Records excerpted from a collection
........
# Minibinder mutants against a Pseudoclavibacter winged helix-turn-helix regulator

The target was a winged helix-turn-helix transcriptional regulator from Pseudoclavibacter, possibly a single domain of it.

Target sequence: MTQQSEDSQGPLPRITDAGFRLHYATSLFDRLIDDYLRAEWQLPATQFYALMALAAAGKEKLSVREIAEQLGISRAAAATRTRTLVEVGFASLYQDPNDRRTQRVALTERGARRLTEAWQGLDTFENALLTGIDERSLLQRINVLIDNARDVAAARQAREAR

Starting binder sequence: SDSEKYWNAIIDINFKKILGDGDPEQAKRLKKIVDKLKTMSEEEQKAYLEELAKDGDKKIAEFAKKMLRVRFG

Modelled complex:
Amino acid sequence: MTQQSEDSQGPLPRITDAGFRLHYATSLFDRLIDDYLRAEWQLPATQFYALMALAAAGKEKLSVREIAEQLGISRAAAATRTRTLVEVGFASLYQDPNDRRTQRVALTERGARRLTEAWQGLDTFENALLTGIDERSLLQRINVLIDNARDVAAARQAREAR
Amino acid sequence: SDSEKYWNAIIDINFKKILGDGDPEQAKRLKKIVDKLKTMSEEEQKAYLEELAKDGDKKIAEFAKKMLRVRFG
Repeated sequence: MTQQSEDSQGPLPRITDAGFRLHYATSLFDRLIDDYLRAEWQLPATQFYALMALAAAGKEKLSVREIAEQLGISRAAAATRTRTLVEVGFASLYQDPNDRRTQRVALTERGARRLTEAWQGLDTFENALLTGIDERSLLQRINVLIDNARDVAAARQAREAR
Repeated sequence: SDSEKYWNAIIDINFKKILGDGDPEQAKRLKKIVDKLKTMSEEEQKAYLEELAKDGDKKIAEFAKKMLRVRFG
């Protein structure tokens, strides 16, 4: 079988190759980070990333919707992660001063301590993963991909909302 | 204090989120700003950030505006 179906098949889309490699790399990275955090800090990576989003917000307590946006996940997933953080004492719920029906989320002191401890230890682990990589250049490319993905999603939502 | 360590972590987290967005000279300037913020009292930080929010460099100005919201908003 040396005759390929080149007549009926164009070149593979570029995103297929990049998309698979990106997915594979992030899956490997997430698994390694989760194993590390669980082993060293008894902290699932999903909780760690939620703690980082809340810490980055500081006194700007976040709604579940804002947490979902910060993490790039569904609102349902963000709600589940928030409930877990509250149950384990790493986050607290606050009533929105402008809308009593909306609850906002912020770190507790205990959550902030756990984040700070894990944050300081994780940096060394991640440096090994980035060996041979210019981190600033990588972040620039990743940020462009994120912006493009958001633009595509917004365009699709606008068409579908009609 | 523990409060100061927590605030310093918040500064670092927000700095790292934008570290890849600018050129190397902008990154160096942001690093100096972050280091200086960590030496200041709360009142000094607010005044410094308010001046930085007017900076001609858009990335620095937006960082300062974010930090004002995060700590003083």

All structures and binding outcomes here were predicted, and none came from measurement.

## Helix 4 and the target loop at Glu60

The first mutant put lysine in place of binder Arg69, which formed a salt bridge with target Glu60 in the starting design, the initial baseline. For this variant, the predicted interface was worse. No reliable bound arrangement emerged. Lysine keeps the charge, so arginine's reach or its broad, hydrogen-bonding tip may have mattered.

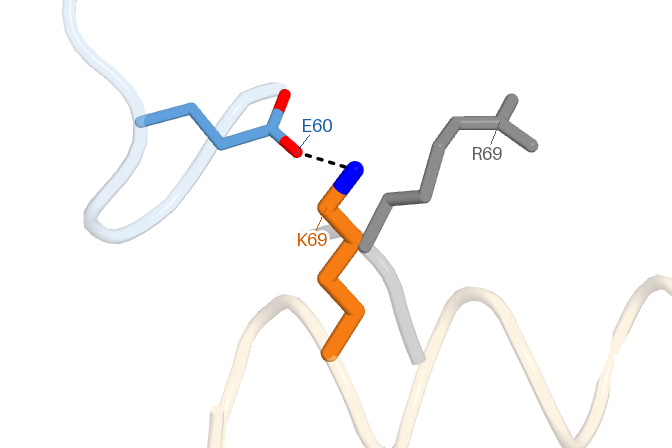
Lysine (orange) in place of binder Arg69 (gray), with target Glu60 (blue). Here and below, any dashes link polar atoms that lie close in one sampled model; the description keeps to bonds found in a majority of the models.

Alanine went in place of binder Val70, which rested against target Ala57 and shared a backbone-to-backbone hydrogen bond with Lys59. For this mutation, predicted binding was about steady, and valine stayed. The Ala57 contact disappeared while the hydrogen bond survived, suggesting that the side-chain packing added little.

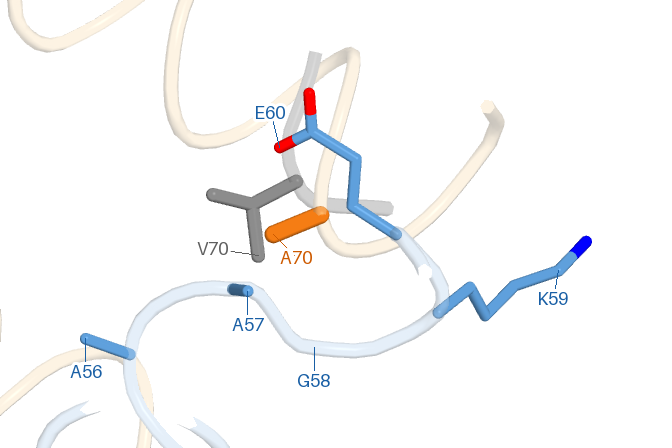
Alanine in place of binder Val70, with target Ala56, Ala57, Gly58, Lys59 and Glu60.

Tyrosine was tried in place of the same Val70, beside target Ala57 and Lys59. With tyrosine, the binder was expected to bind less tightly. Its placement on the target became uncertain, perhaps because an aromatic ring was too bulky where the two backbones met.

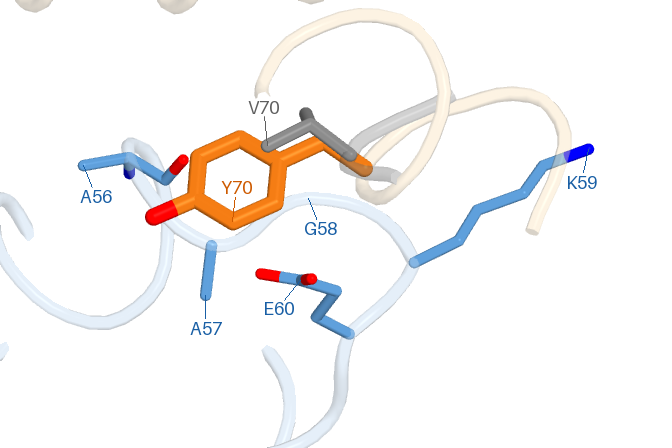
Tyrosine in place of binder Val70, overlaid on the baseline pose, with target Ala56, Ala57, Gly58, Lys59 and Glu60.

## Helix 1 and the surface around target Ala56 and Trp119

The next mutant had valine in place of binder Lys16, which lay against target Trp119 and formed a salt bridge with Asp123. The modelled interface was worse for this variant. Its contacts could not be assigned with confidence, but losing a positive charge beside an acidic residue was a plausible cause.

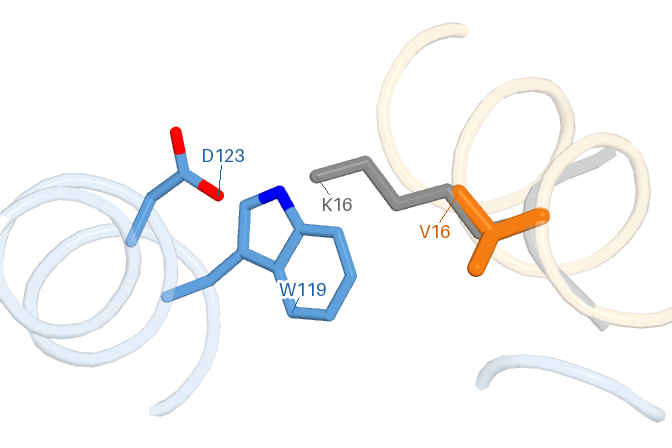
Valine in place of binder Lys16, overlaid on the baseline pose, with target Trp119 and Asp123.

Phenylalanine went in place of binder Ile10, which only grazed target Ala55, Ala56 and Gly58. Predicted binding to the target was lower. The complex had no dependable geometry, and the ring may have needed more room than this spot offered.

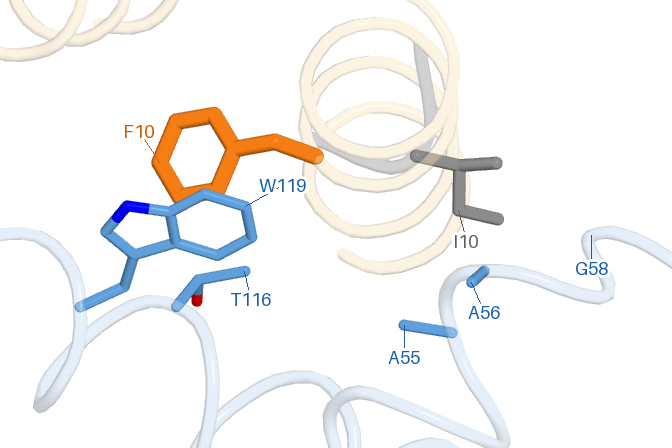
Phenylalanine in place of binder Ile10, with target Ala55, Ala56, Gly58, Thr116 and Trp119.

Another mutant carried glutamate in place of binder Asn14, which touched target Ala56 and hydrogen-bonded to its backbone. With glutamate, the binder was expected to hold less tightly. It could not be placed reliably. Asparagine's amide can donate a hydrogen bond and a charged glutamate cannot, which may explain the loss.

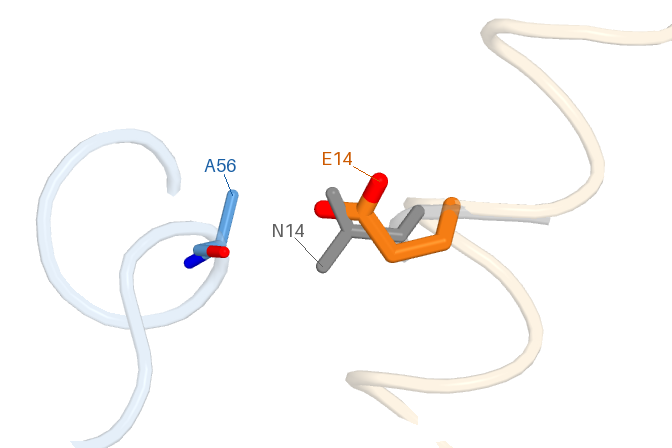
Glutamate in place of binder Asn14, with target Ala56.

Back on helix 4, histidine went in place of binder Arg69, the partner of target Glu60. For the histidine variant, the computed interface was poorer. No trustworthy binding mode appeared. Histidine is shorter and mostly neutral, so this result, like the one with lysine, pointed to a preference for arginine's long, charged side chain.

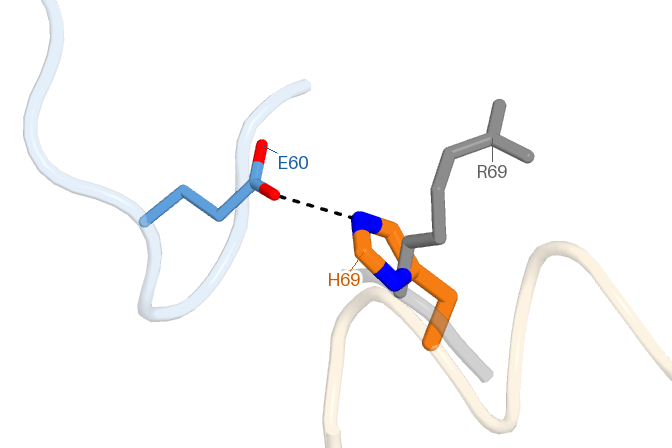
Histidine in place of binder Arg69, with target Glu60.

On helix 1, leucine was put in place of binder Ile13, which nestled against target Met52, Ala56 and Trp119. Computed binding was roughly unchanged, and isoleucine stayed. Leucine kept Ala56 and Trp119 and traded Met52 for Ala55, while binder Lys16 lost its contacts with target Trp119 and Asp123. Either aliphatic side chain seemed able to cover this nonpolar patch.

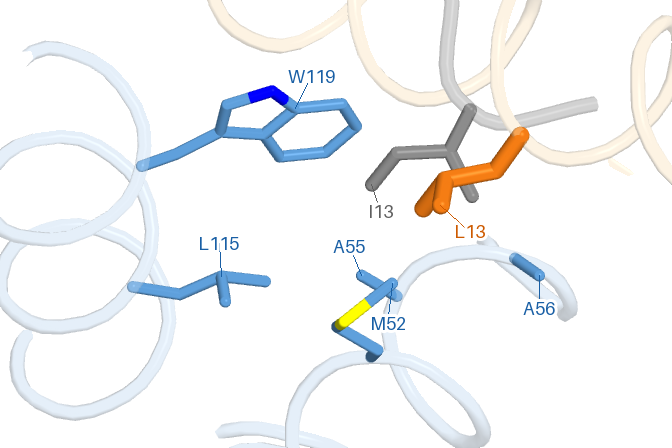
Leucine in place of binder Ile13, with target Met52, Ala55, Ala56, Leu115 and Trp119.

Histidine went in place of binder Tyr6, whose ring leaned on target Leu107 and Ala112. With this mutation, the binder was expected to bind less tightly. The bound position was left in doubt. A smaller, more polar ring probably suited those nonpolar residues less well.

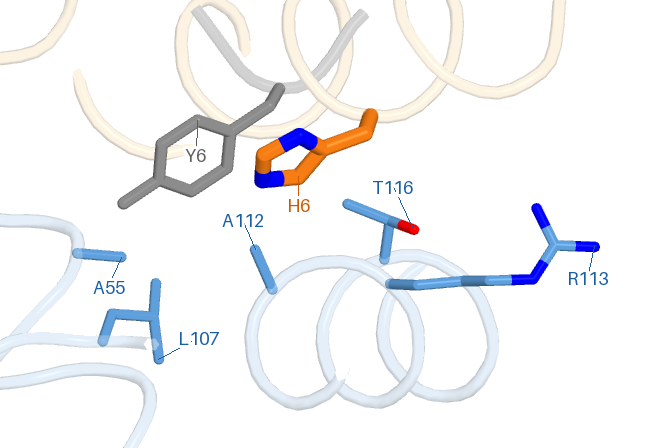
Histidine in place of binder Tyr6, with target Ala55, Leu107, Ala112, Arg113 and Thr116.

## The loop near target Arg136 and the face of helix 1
........
• Problem to solve
Wherever the string "baseline" appears in a line of the records, copy that line.

• Result below
The first mutant put lysine in place of binder Arg69, which formed a salt bridge with target Glu60 in the starting design, the initial baseline. For this variant, the predicted interface was worse. No reliable bound arrangement emerged. Lysine keeps the charge, so arginine's reach or its broad, hydrogen-bonding tip may have mattered.
Tyrosine in place of binder Val70, overlaid on the baseline pose, with target Ala56, Ala57, Gly58, Lys59 and Glu60.
Valine in place of binder Lys16, overlaid on the baseline pose, with target Trp119 and Asp123.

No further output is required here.